Extracted records:

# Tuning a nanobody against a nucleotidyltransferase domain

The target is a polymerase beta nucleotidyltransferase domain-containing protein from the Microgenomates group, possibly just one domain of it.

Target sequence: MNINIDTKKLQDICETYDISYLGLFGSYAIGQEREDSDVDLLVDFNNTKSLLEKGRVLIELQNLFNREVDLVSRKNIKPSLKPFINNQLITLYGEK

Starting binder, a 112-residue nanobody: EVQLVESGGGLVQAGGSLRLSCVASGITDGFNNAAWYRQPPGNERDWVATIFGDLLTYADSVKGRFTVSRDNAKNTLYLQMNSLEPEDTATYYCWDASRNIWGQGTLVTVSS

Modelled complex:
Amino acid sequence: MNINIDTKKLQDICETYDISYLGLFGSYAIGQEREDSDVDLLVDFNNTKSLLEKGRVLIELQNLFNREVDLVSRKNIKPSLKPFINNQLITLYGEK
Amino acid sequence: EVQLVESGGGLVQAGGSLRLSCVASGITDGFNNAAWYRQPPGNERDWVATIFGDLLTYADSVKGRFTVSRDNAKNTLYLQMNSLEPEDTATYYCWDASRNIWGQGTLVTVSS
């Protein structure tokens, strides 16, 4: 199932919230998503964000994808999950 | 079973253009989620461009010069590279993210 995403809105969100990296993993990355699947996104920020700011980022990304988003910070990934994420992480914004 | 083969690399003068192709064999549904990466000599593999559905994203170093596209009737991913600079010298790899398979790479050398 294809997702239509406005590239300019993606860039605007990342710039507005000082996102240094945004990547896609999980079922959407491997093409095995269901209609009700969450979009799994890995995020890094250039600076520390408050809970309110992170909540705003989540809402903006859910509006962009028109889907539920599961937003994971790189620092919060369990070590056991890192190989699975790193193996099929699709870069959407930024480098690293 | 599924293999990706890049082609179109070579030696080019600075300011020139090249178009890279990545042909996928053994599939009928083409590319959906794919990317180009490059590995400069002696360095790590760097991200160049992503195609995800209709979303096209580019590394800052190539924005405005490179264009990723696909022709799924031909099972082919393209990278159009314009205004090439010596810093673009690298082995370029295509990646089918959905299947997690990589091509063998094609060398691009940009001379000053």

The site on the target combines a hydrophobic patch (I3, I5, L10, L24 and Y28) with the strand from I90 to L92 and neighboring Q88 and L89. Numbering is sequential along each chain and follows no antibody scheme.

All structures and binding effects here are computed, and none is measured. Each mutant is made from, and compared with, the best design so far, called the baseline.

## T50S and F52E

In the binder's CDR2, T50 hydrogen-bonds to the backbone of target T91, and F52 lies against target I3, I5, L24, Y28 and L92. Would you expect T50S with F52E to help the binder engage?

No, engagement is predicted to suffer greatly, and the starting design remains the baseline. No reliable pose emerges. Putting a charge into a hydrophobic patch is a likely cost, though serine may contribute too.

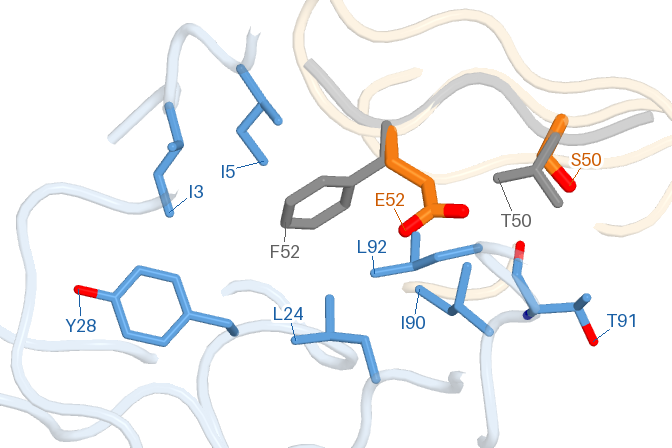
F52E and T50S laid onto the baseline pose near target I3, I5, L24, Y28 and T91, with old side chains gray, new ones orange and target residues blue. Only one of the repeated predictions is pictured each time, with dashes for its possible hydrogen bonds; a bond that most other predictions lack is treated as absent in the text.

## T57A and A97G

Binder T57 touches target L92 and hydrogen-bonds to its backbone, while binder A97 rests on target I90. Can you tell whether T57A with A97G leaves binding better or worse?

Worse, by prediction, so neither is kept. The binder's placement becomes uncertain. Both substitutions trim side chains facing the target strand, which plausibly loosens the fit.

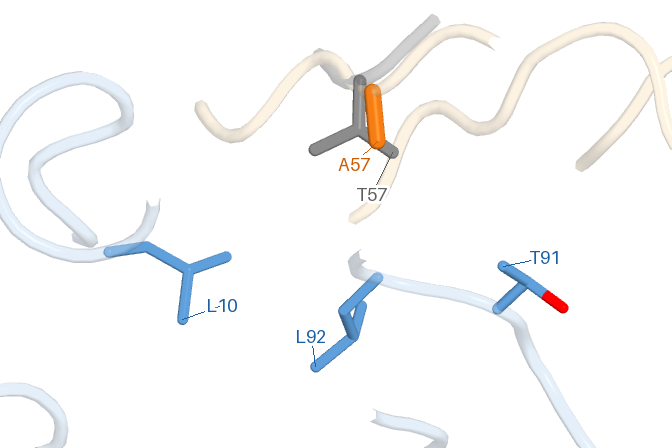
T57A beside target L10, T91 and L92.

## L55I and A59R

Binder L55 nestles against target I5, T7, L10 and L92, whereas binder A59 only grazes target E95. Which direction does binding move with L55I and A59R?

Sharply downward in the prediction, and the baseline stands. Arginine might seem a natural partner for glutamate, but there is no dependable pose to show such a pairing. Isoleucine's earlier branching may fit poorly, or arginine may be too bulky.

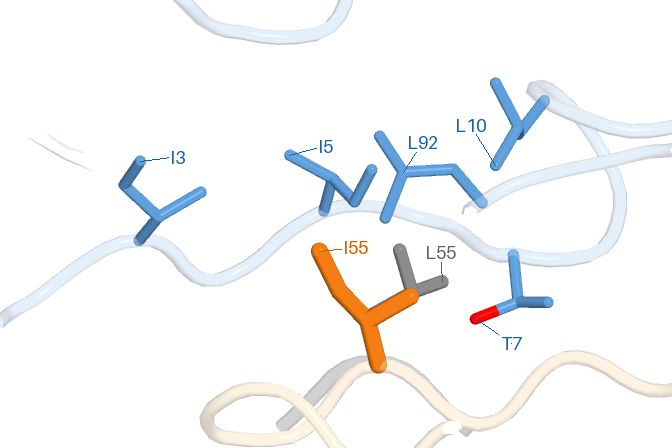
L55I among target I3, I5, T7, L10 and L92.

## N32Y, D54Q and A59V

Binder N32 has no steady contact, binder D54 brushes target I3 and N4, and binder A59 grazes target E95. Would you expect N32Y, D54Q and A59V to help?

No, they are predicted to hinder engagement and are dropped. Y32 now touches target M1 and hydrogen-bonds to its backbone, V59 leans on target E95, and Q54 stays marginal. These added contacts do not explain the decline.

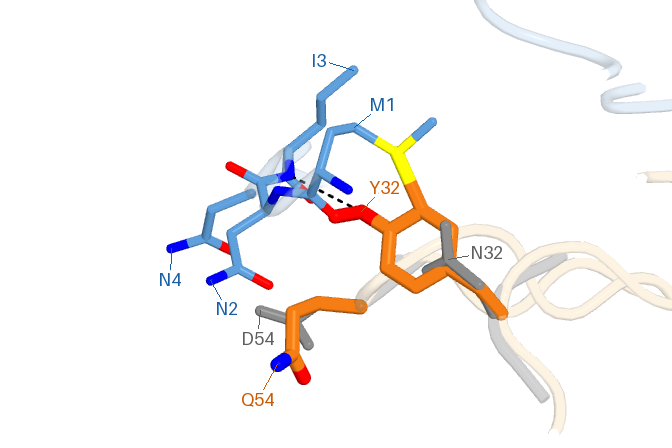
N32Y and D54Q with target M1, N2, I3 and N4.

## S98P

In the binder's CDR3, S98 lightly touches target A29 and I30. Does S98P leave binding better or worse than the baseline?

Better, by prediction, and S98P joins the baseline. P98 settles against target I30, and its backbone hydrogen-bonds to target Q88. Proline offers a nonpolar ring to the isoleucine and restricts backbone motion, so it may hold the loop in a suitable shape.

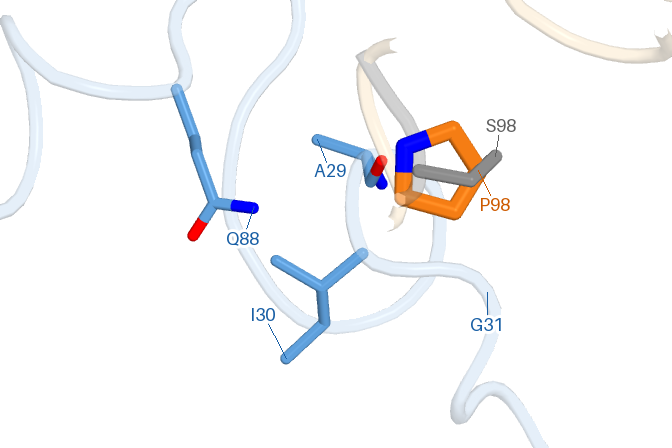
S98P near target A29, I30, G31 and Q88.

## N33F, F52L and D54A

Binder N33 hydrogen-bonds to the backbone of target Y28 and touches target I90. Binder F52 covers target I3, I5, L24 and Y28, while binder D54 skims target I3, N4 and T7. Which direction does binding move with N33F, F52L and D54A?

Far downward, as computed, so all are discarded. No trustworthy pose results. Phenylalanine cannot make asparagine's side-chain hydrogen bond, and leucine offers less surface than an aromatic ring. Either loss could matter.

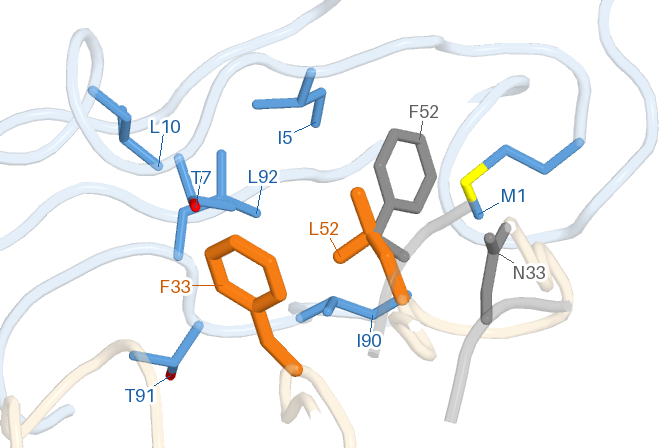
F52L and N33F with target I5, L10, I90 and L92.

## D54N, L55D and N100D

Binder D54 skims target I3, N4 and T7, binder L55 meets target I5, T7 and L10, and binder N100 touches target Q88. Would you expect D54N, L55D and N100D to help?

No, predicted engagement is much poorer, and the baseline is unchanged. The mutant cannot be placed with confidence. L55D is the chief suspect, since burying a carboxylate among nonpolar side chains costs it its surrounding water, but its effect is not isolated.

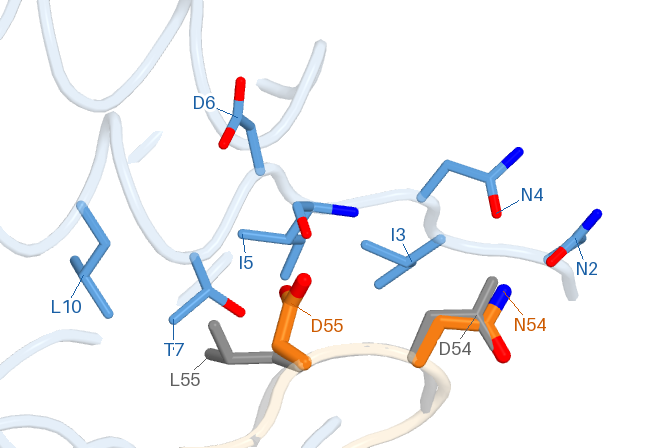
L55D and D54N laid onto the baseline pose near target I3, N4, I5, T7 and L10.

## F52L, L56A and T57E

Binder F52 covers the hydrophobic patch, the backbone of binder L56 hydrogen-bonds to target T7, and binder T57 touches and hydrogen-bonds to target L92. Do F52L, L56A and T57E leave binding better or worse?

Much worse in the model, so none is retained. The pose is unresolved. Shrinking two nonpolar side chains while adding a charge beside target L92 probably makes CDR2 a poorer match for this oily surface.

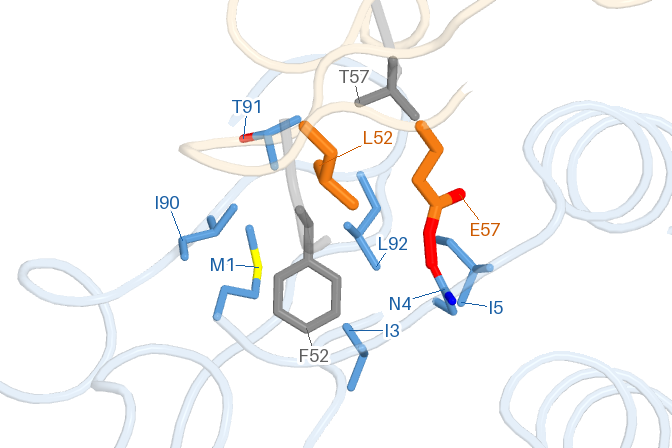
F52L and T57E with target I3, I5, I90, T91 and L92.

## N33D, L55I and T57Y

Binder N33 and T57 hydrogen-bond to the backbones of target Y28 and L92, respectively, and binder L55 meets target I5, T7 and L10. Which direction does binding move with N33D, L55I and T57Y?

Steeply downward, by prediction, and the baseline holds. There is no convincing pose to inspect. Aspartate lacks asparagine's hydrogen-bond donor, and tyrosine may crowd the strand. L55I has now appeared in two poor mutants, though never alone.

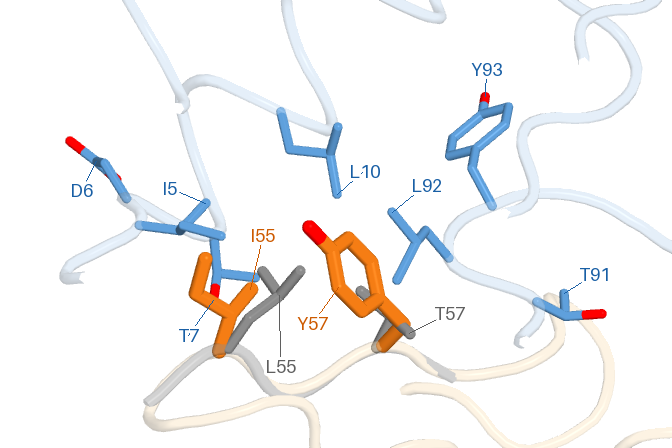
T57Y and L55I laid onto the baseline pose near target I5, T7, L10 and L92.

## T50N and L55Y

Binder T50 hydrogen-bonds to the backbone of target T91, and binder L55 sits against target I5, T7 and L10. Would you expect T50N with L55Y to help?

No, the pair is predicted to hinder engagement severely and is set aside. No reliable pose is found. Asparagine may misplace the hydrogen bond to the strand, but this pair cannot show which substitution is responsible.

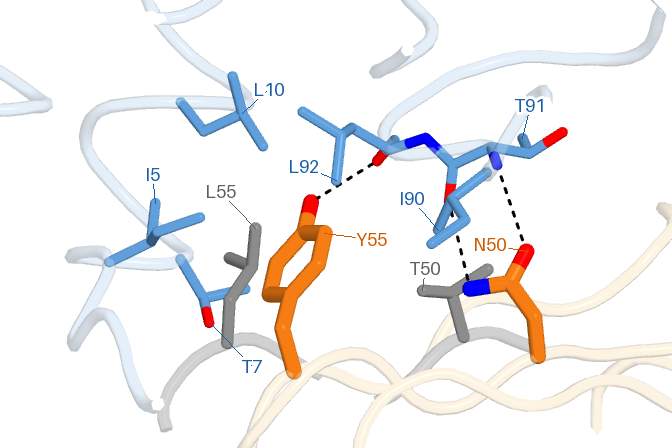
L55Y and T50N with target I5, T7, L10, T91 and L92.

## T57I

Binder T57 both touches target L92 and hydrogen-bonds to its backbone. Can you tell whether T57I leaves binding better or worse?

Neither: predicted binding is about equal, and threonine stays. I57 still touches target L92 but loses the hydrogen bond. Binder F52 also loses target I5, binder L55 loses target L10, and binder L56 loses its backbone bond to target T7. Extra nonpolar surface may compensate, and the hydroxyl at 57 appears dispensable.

* * *

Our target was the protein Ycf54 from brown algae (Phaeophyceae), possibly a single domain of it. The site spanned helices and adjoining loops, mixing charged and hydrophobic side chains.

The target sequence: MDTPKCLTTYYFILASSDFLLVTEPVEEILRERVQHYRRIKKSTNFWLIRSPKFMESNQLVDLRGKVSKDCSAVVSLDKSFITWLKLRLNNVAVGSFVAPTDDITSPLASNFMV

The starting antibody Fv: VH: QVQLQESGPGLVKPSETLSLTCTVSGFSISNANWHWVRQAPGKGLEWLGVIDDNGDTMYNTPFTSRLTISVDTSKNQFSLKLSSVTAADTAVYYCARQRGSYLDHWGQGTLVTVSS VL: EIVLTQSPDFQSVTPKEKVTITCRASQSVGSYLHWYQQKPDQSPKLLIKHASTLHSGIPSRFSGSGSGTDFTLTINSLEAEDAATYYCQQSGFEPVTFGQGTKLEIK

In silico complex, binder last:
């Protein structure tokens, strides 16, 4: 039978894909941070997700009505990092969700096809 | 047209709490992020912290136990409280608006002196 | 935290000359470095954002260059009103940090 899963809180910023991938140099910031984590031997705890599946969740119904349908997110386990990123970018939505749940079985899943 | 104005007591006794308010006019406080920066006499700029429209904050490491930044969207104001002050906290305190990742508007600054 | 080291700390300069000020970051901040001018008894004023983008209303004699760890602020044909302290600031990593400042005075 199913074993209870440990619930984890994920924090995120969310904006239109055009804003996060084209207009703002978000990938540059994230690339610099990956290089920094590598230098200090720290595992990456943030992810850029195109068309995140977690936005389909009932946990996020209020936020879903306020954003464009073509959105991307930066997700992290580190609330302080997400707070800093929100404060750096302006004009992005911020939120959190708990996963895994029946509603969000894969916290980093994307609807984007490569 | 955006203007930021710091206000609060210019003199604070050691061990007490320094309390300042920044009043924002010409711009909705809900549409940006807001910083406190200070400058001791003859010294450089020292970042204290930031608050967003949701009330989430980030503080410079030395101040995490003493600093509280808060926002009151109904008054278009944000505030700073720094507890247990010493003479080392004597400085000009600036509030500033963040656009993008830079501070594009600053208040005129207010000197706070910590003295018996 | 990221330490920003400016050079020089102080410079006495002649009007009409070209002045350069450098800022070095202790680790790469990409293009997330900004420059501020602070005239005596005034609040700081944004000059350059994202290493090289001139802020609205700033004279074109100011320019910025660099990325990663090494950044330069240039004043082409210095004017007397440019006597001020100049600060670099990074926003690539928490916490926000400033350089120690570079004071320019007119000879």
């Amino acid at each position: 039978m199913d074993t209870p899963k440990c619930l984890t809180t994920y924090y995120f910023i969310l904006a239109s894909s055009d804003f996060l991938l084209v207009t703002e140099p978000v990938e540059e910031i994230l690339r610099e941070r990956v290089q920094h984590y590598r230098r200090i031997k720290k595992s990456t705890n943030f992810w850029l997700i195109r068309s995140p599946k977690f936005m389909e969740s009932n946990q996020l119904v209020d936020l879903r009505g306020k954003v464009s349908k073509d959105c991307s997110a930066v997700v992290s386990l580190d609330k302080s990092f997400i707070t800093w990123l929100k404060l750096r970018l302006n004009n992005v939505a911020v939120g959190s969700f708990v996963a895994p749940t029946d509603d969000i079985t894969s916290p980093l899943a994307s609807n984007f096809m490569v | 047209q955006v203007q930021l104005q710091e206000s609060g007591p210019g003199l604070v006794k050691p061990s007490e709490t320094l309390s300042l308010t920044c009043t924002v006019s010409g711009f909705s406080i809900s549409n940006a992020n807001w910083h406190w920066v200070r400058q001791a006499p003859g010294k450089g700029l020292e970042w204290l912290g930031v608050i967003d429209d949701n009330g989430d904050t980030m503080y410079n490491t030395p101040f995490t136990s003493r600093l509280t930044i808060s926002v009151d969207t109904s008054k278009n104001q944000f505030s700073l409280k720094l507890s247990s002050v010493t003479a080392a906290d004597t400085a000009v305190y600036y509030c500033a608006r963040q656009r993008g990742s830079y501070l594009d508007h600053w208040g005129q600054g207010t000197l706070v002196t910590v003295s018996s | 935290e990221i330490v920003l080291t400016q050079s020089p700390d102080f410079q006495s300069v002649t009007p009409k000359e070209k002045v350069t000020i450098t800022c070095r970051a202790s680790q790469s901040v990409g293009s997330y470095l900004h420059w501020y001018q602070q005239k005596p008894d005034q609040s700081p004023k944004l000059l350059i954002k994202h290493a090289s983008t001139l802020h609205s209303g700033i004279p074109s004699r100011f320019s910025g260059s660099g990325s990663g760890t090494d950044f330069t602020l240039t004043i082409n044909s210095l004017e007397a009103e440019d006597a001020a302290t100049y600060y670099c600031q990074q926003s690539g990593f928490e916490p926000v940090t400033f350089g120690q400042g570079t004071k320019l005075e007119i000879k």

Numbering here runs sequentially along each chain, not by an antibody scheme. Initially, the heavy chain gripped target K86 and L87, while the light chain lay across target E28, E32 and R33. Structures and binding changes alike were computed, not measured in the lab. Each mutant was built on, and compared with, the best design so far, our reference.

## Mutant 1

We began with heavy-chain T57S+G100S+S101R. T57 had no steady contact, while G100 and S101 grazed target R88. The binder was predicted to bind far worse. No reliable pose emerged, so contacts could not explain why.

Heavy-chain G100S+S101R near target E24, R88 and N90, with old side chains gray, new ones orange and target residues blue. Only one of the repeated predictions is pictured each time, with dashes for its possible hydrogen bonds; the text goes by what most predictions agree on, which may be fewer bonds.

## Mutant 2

Your goal: Your answer should be the lines of the material above that include "than".

Exercise result:
In the binder's CDR3, S98 lightly touches target A29 and I30. Does S98P leave binding better or worse than the baseline?
Far downward, as computed, so all are discarded. No trustworthy pose results. Phenylalanine cannot make asparagine's side-chain hydrogen bond, and leucine offers less surface than an aromatic ring. Either loss could matter.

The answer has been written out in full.